Keduanya membeberkan capaian negosiasi Indonesia yang diklaim berhasil menekan tarif dagang AS dari 32 persen menjadi 19 persen.
Namun suasana berubah ketika sesi pemaparan dan tanya jawab usai. Dalam tayangan siaran langsung, kamera menangkap interaksi singkat antara Sekretaris Kabinet, Teddy Indra Wijaya, dan Rosan.
Teddy terlihat bergerak mendekati Rosan dari belakang posisi Airlangga, lalu membisikkan sesuatu yang cukup jelas tertangkap mikrofon.
“Ngundang saya cuma buat pajangan?” celetuk Teddy yang diduga disampaikan kepada Rosan dalam cuplikan video yang beredar di media sosial yang dilihat redaksi Senin, 23 Februari 2026.
Kalimat Teddy sontak memantik beragam tafsir di ruang publik, terlebih karena diucapkan di tengah momentum penting pengumuman pencapaian diplomasi ekonomi bilateral.
Cuplikan video yang memuat momen tersebut segera viral dan mengundang respons beragam dari warganet.

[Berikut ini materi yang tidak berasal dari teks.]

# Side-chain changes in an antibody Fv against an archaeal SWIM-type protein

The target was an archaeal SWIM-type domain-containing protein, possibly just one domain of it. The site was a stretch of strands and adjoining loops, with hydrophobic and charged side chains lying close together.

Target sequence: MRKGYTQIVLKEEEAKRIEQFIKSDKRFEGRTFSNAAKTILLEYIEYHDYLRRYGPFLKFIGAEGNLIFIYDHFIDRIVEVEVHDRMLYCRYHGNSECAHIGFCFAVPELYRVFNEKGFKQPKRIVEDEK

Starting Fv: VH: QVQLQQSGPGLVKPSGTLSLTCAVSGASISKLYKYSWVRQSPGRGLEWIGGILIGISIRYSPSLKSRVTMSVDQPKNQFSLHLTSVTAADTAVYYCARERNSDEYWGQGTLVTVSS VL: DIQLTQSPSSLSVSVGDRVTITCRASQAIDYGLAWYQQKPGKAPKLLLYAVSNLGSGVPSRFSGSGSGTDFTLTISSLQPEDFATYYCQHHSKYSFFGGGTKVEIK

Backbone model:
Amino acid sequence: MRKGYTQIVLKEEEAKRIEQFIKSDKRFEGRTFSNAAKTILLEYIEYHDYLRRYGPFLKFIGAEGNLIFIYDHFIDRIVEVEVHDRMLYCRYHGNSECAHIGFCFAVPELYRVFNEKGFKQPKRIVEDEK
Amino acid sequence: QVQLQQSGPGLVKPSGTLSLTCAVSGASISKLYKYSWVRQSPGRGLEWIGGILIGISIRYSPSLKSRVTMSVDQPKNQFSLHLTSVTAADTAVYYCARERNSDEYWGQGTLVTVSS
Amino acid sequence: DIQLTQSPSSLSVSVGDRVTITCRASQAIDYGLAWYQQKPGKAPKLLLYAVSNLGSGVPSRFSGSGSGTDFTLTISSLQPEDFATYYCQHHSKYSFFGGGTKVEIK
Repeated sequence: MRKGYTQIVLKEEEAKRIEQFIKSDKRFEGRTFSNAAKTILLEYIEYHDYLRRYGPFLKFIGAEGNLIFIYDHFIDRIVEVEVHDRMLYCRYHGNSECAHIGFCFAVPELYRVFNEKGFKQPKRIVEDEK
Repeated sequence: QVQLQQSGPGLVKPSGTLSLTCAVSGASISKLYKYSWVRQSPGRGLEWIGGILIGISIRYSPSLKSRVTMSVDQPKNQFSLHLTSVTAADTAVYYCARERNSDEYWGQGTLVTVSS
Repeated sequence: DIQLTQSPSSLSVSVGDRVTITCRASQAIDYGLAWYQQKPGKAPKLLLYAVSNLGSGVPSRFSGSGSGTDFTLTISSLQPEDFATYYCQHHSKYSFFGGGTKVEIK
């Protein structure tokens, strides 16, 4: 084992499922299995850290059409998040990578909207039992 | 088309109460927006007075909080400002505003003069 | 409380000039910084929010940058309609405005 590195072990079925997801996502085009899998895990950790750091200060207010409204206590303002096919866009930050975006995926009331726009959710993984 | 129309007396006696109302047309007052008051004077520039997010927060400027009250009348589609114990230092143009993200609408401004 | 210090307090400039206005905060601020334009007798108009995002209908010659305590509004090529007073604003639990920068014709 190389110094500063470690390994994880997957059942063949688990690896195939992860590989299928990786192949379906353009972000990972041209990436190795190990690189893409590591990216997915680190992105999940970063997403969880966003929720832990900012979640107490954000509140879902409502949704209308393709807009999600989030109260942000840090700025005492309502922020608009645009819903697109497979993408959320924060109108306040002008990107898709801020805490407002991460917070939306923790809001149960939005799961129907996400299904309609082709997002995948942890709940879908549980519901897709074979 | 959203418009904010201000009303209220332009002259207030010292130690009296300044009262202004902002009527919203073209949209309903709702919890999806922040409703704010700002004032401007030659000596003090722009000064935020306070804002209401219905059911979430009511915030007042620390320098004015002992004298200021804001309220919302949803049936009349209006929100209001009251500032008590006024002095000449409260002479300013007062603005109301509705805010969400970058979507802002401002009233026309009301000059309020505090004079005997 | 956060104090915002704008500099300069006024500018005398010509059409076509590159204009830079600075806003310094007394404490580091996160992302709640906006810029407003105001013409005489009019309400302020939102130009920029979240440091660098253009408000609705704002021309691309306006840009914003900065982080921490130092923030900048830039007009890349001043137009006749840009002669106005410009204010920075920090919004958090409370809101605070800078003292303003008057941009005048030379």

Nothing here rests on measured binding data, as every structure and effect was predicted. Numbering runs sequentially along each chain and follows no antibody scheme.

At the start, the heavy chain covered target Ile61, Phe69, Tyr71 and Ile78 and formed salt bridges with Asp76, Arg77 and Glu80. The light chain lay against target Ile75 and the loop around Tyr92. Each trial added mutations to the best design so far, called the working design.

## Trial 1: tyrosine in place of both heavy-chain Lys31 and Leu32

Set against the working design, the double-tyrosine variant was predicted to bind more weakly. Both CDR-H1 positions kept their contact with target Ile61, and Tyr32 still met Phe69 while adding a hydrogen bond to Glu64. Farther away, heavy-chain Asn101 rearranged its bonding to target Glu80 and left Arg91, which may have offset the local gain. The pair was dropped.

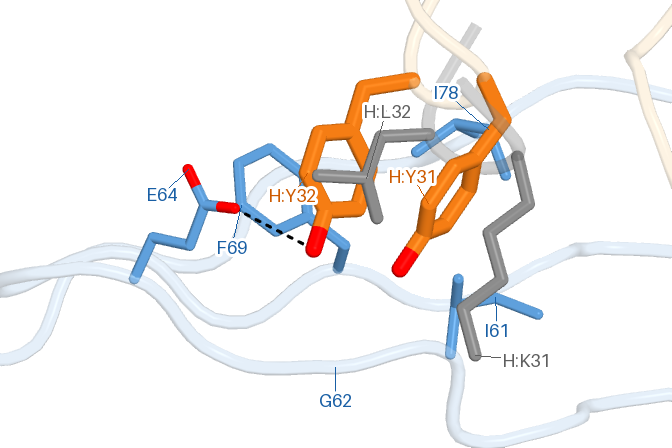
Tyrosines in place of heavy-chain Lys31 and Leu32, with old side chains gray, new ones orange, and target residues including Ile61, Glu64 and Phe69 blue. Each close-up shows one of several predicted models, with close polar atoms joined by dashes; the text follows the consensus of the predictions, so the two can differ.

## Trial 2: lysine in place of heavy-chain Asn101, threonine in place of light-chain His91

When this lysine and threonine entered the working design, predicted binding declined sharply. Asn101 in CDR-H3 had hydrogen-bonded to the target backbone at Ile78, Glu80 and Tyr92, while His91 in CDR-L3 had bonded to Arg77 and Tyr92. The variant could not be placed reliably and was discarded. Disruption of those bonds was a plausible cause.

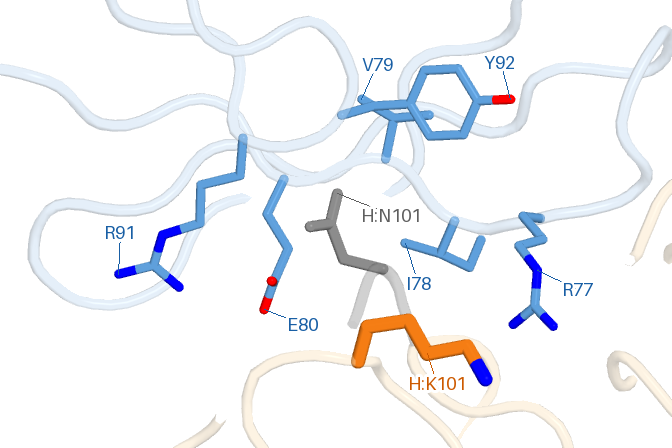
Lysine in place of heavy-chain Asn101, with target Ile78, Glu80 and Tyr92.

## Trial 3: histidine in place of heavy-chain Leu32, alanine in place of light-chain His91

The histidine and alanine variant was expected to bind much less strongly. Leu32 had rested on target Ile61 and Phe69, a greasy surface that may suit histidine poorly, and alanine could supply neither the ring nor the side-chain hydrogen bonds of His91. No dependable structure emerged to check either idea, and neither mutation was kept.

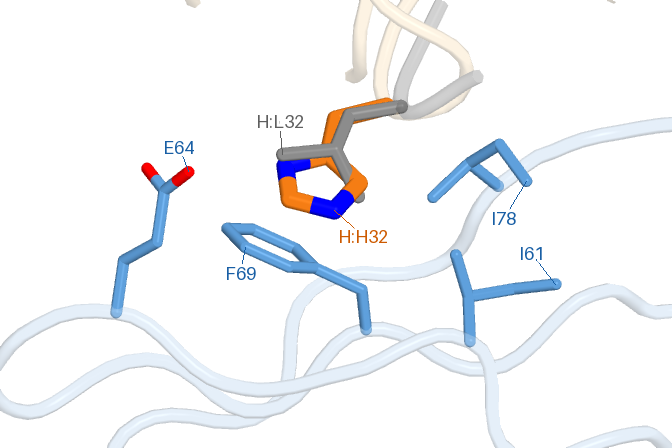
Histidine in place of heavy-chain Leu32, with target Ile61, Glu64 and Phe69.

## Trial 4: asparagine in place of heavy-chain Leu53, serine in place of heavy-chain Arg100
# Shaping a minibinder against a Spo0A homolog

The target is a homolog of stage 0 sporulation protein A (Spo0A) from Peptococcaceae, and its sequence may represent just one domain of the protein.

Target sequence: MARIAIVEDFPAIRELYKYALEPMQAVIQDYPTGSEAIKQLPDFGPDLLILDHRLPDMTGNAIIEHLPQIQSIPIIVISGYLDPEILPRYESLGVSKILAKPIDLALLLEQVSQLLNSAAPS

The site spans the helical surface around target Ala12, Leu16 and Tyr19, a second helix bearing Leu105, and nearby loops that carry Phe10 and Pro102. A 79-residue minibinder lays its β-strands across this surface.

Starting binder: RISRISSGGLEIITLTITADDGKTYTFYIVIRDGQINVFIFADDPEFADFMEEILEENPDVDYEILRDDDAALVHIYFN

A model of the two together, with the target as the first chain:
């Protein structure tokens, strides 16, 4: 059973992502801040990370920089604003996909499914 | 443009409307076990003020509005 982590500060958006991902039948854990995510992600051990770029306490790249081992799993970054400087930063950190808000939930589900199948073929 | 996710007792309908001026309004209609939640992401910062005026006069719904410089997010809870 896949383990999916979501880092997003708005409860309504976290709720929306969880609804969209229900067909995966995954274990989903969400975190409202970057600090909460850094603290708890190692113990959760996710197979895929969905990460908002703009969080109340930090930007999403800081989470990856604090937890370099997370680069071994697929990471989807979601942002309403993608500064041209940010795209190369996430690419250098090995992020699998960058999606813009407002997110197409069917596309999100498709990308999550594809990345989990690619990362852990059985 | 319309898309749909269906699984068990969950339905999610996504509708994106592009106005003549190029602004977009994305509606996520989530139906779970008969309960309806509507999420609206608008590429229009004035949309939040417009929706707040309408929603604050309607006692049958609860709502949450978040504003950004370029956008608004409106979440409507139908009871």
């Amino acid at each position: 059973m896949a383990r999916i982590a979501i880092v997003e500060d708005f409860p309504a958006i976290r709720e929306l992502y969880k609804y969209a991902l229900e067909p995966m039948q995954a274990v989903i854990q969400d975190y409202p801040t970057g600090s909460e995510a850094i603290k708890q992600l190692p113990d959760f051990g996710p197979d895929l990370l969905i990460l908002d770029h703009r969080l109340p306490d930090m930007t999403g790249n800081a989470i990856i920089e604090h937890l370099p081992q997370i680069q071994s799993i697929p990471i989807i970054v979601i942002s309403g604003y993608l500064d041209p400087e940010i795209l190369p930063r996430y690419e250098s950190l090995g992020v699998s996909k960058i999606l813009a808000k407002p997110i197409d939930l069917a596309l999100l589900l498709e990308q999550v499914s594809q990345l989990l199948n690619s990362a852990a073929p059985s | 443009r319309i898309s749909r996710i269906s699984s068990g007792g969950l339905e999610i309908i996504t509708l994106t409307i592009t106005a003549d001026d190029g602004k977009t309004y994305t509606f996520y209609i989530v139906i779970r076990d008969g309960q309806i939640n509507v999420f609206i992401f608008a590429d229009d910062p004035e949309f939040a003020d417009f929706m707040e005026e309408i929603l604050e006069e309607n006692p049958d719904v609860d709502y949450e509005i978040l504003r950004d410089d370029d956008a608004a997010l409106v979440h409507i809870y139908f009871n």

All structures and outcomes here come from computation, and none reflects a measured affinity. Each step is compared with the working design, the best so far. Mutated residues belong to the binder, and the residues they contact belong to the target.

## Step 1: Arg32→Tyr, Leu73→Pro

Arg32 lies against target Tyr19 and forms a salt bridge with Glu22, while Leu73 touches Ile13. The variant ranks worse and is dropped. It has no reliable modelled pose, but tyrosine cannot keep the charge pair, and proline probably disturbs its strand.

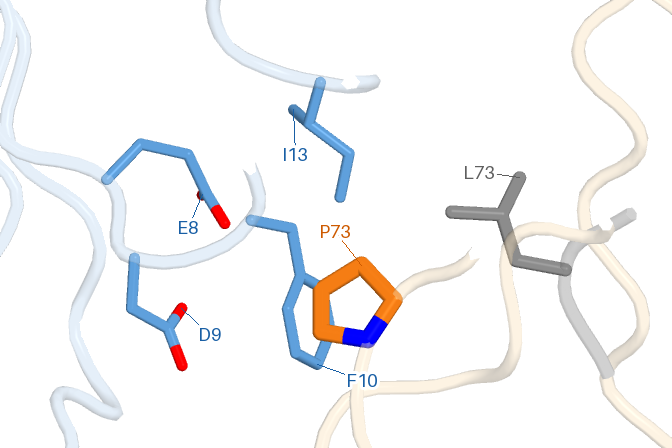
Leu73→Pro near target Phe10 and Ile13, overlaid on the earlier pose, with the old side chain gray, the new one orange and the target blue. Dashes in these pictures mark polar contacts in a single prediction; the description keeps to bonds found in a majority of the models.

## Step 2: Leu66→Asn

Sebagian menilai pernyataan tersebut mencerminkan kekecewaan lantaran tidak diberi kesempatan berbicara dalam forum resmi.
Namun tak sedikit pula yang menganggapnya sekadar candaan internal antarkolega di tengah situasi yang cair setelah agenda formal berakhir.
Hingga kini, belum ada penjelasan resmi dari pihak-pihak terkait mengenai konteks lengkap percakapan tersebut.